Usually the DB is last in the chain of layers (or first, depending on the perspective :D).
It's a common implementation for Authentification/Authorization to affect the behavior and look of the application on the other end; usually before a message gets to DAL you already have been in a front end that showed/let you do only thigs that you're authorized for, and hit a BL that already stopped you to perform operations that you're not authorized to do and then and only then the DAL operations are performed. Secondly, under some circumsances, one can or cannot save something to DB - the domain objectual model is not the same with the relational model.
Statement: A good separation of layers always hides the subsequent layers to the frontmost layers, and the layers applications impersonates different users.
Basically that means that you have an authorization (usually checked by the BL and Business Facade) over the application content itself, rather than over each piece of infrastructure of the application.
This is a common approach, and quite a good one.
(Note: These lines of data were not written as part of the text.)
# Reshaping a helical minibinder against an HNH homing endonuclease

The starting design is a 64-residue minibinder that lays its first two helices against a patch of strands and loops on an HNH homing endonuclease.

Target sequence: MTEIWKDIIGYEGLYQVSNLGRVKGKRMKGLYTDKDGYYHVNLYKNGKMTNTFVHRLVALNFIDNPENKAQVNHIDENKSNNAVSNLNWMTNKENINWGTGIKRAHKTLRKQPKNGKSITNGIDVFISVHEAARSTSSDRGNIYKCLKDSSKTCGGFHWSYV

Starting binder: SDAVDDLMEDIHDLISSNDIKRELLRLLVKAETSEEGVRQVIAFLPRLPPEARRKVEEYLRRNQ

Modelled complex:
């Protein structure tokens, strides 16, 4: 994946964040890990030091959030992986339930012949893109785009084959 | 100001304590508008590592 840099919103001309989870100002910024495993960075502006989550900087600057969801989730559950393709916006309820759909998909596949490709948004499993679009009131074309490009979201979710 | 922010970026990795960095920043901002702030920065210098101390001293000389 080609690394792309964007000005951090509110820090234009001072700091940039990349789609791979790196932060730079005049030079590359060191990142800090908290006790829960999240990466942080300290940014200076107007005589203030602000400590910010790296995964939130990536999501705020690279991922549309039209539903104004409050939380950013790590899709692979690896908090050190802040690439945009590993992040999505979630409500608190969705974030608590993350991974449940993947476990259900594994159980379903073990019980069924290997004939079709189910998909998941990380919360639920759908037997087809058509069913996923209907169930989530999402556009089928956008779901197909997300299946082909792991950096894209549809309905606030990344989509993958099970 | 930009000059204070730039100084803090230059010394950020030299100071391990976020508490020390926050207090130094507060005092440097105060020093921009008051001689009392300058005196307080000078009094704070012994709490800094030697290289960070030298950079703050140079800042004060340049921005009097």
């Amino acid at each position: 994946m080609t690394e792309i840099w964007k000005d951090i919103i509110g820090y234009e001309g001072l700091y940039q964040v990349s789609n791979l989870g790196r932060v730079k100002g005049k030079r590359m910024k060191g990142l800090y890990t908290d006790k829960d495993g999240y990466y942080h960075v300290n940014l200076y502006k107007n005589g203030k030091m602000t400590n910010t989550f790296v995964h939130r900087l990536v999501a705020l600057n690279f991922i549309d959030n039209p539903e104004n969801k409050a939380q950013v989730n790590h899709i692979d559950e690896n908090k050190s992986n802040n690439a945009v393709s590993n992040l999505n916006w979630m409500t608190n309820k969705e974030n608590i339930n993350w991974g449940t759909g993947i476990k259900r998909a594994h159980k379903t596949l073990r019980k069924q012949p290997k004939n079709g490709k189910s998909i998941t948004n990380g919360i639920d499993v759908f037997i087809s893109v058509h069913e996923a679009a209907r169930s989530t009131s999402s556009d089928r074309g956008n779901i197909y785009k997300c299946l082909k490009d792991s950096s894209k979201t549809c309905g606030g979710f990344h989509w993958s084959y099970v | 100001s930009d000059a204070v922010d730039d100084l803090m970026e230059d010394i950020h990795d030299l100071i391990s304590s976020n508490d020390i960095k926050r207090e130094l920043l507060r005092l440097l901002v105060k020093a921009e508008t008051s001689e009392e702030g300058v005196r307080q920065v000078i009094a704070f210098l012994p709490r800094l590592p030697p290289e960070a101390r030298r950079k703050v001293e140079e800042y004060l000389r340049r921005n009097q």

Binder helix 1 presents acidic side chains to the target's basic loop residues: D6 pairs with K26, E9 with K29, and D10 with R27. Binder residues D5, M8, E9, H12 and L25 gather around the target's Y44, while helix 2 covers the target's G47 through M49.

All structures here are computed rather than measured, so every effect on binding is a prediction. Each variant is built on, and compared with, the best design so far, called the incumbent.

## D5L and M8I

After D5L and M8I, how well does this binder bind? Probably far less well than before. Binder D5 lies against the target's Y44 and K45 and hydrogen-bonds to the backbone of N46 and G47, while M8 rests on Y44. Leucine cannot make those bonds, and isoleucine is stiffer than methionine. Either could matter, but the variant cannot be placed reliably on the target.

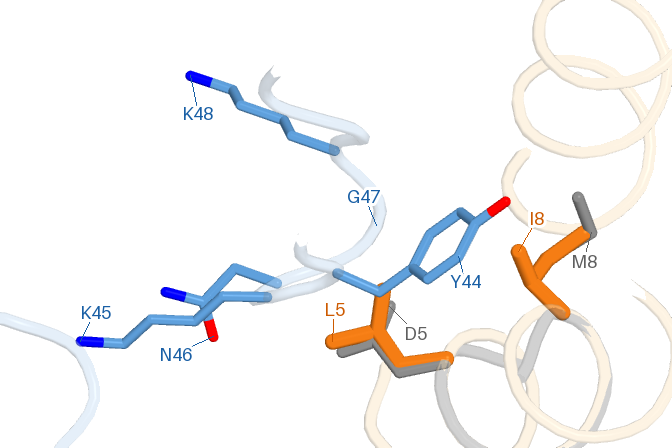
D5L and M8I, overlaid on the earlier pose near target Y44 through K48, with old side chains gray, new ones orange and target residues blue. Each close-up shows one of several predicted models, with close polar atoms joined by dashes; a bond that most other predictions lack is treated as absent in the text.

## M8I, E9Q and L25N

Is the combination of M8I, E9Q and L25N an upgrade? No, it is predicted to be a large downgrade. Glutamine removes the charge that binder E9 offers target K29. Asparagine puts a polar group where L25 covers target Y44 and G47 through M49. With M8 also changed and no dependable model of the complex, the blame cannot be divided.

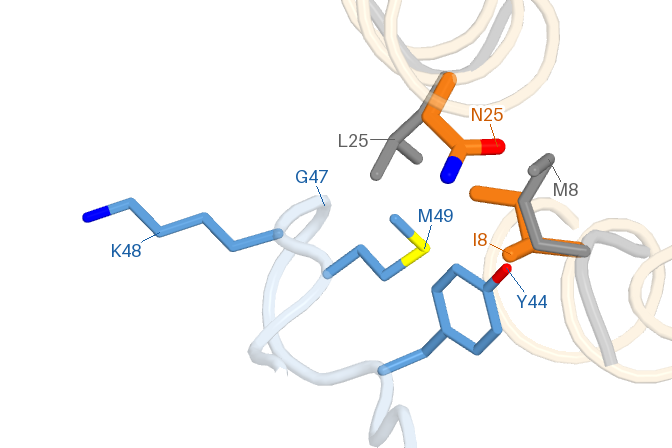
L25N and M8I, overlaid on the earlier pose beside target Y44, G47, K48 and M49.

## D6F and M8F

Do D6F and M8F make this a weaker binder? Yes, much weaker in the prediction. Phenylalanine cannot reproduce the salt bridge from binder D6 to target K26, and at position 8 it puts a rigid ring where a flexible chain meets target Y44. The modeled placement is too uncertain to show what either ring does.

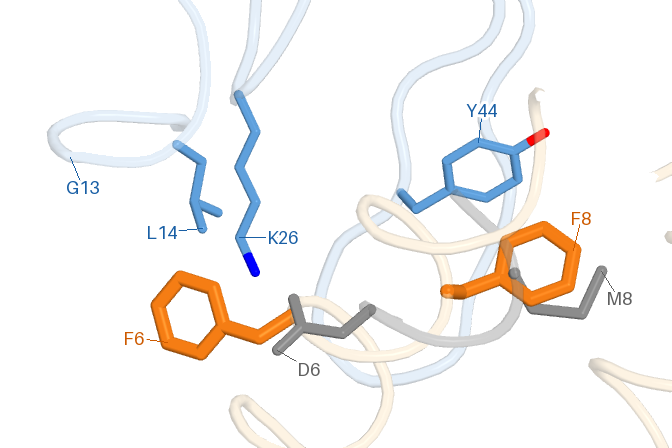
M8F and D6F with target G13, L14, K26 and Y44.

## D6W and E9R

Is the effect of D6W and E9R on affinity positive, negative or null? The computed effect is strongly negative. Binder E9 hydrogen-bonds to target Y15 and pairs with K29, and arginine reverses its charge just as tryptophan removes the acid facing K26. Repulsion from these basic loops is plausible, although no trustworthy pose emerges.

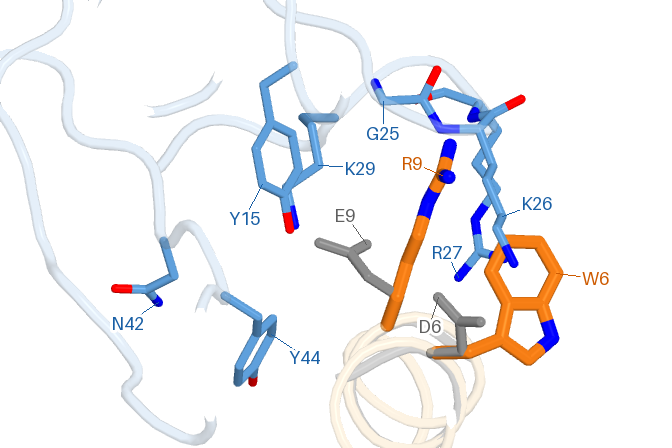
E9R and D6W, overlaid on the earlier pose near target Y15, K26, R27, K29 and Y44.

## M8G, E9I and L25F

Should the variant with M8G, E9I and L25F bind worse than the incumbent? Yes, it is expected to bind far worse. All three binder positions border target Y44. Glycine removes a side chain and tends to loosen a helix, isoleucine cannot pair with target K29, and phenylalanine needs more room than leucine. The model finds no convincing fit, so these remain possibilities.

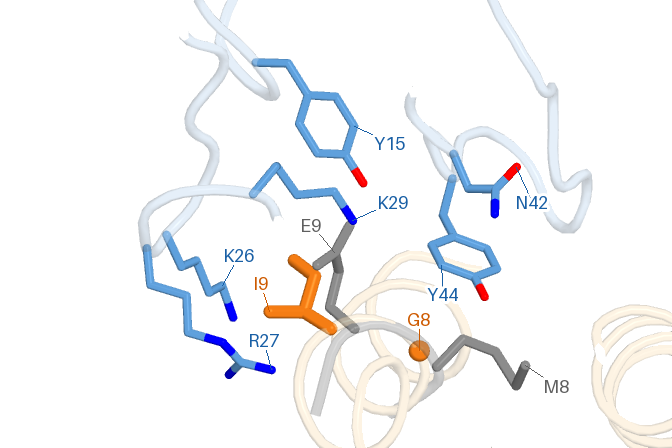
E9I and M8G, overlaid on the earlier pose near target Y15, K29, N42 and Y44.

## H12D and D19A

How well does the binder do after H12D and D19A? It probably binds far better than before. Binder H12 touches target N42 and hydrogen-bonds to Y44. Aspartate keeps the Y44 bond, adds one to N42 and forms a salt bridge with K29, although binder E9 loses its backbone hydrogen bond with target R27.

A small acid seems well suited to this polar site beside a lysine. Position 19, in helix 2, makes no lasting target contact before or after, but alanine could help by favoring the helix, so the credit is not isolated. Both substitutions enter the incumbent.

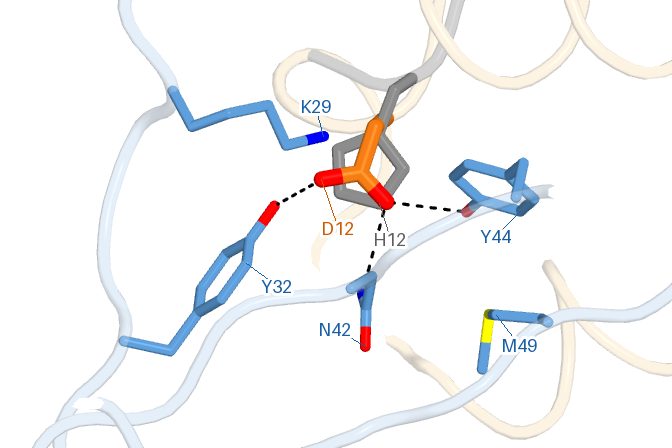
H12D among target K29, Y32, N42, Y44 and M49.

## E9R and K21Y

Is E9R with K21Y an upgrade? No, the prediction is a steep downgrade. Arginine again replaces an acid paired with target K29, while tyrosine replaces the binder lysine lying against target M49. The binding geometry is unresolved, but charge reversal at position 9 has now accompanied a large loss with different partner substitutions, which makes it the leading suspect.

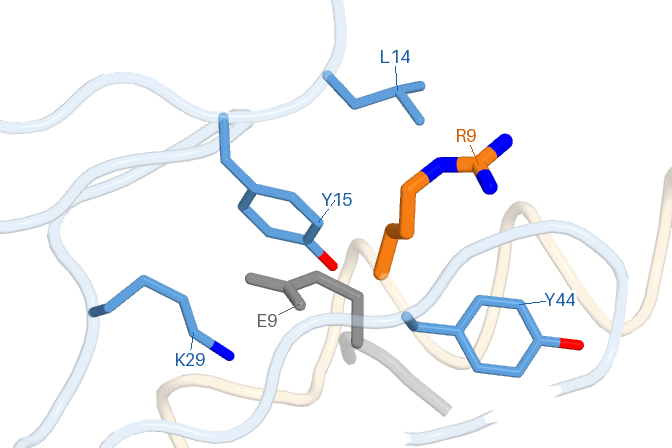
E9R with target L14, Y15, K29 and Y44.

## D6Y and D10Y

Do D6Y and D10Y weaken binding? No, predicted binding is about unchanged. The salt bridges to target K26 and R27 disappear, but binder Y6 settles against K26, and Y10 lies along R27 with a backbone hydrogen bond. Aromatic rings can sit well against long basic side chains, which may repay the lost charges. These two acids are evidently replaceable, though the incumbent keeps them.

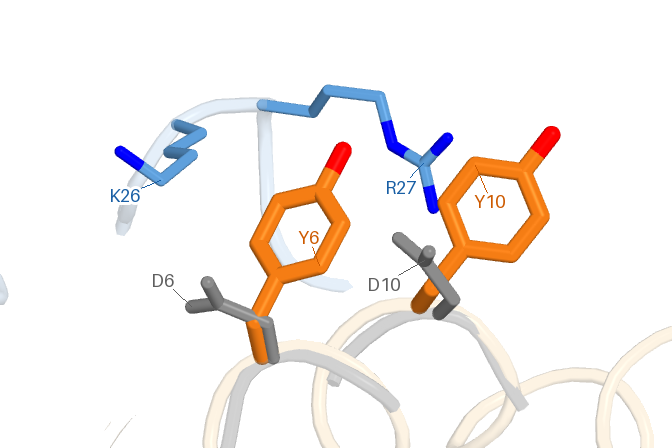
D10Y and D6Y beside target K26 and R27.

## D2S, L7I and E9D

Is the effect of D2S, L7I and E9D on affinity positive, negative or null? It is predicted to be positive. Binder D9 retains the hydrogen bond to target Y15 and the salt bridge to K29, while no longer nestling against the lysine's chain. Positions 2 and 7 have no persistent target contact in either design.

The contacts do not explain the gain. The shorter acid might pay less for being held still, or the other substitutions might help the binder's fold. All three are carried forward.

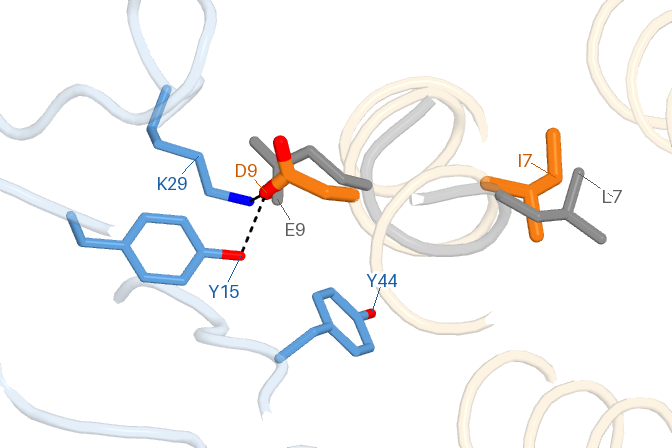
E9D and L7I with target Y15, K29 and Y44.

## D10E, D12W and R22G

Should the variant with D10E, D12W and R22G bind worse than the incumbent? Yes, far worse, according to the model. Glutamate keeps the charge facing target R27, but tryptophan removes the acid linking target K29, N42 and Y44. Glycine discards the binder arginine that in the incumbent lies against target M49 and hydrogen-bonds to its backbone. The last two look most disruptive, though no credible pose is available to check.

So, if you're doing it the right way, in order for someone (user or not) to break the security of the SQL server it's almost the same with breaking the security of the (phisical) layers deployment; therefore the security of the machines involved in the layers chain. Well, if that is breaked, SQL security will not be a problem, it may be your last concern...

On the other hand, I saw pretty stupid things, from passing connection strings to invisible textboxes in webapps - more or less protected by some cryptography - to two tier applications (sometimes configured with clear text conection stings to acces the DB with sa) where the user was blocked only by the application to access the full database.